You might notice @google-cloud/functions-framework as a dependency in the service package even though it is not being used in code imports. It is currently required for Firebase to be able to deploy a PNPM workspace. Without it you will get an error asking you to install the dependency. I don't quite understand how the two are related, but it works.

Running Emulators

For Firebase Functions each service (api and fns) start separate emulators on port 5001 and 5002. The core service (using the firebase-admin api) connects to emulators by setting various environment variables.

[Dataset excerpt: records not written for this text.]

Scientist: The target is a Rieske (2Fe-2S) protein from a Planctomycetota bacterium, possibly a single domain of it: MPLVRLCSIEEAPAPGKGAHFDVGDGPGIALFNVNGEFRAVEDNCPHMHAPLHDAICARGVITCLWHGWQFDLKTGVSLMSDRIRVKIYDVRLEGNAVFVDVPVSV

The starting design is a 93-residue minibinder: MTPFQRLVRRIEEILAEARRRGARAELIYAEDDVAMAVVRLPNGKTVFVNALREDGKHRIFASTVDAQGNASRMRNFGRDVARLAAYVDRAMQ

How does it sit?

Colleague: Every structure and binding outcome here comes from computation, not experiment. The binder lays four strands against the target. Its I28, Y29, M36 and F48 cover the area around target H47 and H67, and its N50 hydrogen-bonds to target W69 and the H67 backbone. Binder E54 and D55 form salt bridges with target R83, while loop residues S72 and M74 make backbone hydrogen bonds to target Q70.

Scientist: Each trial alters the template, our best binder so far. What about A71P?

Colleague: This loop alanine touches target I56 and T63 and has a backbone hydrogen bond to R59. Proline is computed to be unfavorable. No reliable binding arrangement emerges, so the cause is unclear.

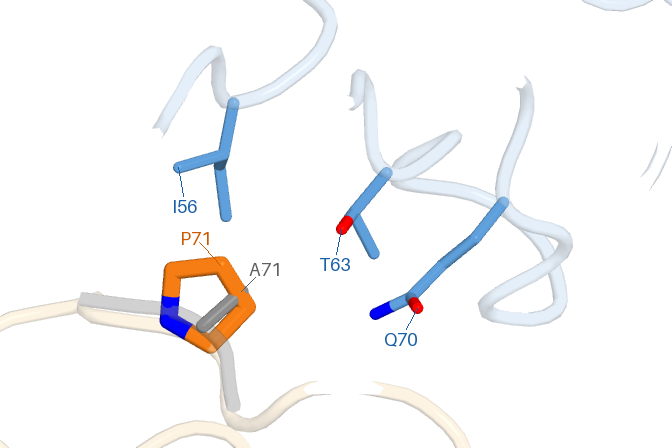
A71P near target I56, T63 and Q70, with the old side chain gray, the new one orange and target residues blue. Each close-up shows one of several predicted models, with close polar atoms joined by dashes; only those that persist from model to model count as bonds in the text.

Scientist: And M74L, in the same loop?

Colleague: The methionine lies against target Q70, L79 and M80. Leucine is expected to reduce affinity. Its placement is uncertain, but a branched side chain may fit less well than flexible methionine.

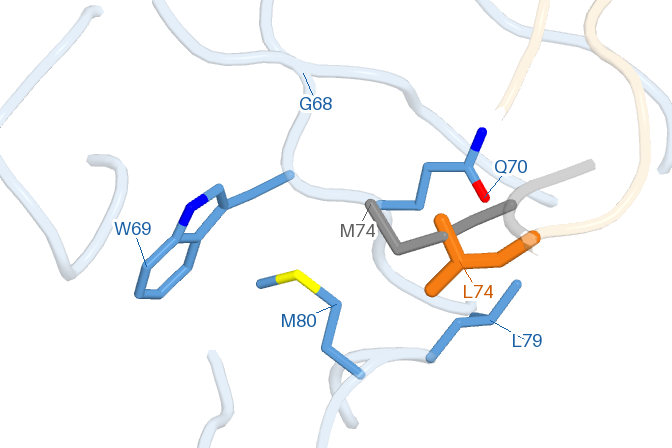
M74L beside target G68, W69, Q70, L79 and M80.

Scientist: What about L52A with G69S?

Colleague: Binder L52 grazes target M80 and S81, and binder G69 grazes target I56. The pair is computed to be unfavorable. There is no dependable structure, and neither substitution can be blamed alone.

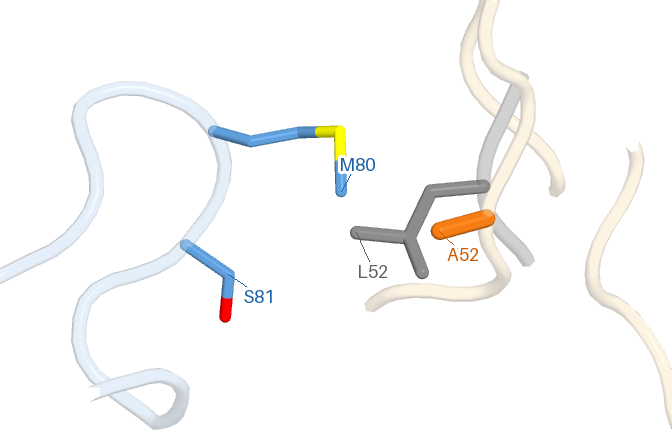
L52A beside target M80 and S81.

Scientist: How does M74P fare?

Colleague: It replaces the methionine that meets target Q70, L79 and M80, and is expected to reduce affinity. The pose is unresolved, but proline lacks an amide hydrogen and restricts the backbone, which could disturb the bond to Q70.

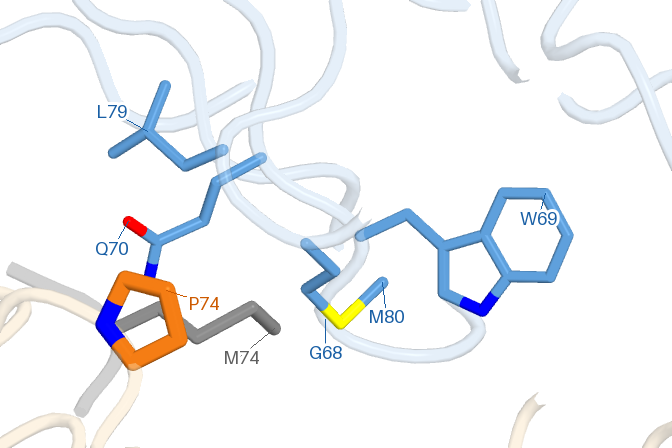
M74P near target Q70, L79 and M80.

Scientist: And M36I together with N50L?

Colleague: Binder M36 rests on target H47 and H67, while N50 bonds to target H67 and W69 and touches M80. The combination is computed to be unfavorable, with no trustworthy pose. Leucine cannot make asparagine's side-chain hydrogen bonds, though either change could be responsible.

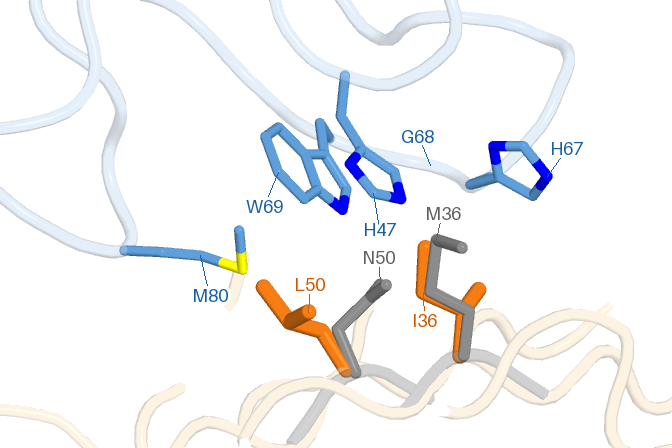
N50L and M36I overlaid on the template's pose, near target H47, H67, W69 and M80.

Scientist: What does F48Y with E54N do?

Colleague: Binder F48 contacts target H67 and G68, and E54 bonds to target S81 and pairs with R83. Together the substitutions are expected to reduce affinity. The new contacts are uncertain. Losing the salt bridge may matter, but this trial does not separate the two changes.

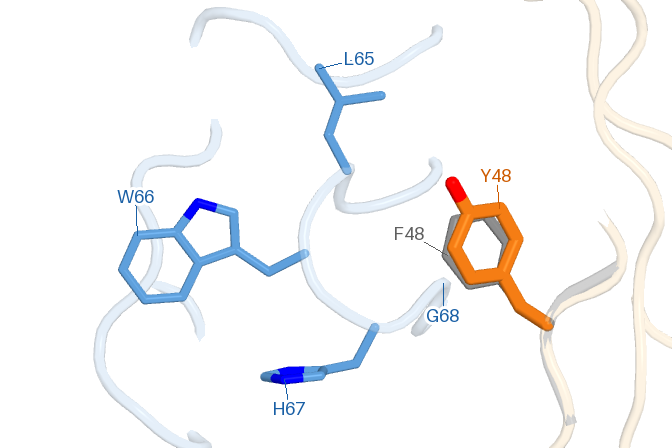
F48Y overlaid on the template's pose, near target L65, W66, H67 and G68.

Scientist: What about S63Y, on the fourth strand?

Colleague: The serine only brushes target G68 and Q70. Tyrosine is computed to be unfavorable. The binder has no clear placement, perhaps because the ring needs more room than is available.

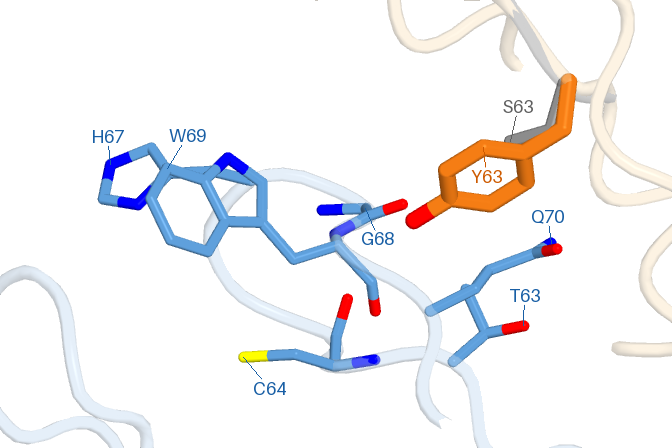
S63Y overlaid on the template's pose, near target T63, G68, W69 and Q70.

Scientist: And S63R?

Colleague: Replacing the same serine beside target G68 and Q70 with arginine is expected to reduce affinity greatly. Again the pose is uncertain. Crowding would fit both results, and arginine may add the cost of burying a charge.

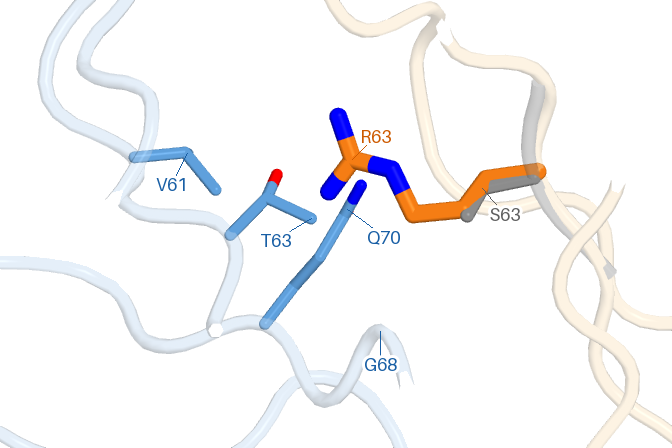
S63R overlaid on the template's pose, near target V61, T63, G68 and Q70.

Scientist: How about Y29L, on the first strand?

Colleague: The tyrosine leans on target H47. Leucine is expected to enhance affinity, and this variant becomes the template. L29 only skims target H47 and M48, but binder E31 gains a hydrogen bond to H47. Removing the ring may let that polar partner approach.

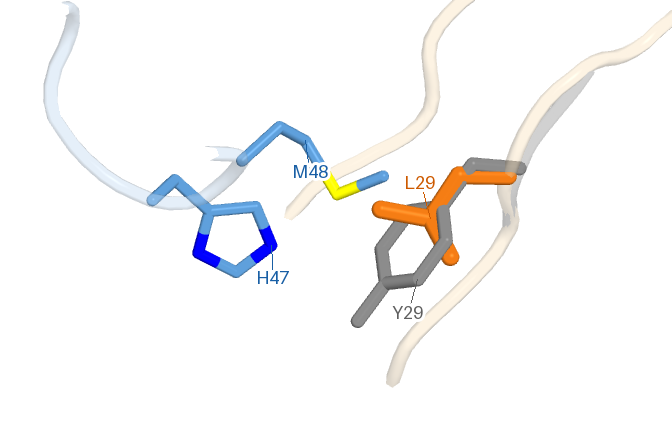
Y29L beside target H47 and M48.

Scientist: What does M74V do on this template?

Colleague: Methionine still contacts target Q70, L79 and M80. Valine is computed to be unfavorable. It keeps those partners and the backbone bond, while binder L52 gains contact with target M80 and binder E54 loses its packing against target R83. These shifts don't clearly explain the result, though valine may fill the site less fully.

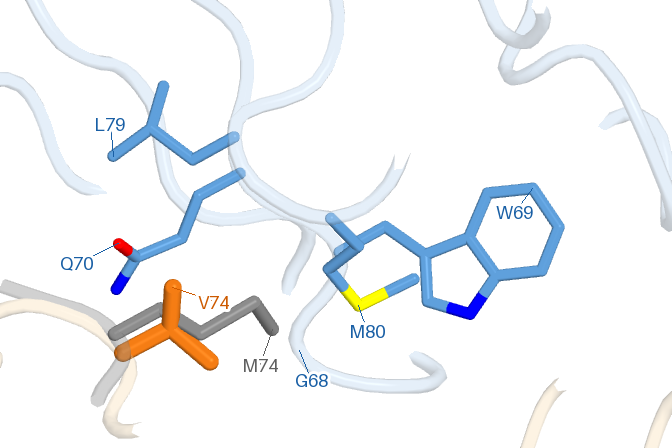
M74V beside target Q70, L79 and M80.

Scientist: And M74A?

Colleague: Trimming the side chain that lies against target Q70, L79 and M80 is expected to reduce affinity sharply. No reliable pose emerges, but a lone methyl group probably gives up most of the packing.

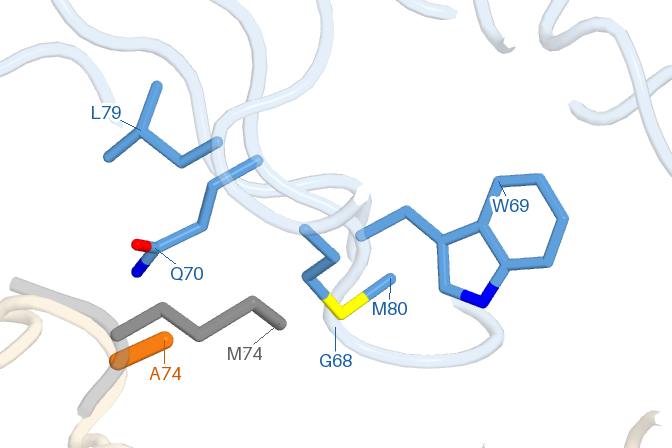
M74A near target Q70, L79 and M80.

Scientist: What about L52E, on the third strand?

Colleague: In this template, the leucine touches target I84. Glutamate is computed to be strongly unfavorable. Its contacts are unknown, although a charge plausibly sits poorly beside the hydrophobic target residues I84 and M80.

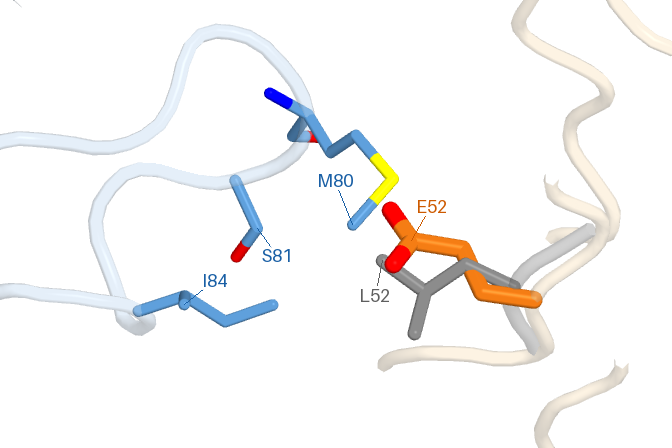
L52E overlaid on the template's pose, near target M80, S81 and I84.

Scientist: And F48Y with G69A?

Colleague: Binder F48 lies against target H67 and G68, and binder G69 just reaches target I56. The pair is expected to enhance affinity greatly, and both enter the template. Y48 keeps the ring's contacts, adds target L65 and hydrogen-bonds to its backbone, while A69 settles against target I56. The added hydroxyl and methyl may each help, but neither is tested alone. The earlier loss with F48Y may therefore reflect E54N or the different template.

I have stored these in .env files in the respective service packages. Normally you would want to store them in a file that is not part of the repository like .env.local but by placing them in .env I prevent having to give instructions for setting them up just for running the demo.

Secrets

The api service uses a secret for DEMO_API_KEY. To make secrets work with the emulator you currently have to add the secret to .secret.local and also a .env or .env.local file. See this issue for more info. I have placed it in .env which is part of the repo, so you don't have to set anything up, but .env.local is the proper location probably because that file is not checked into git.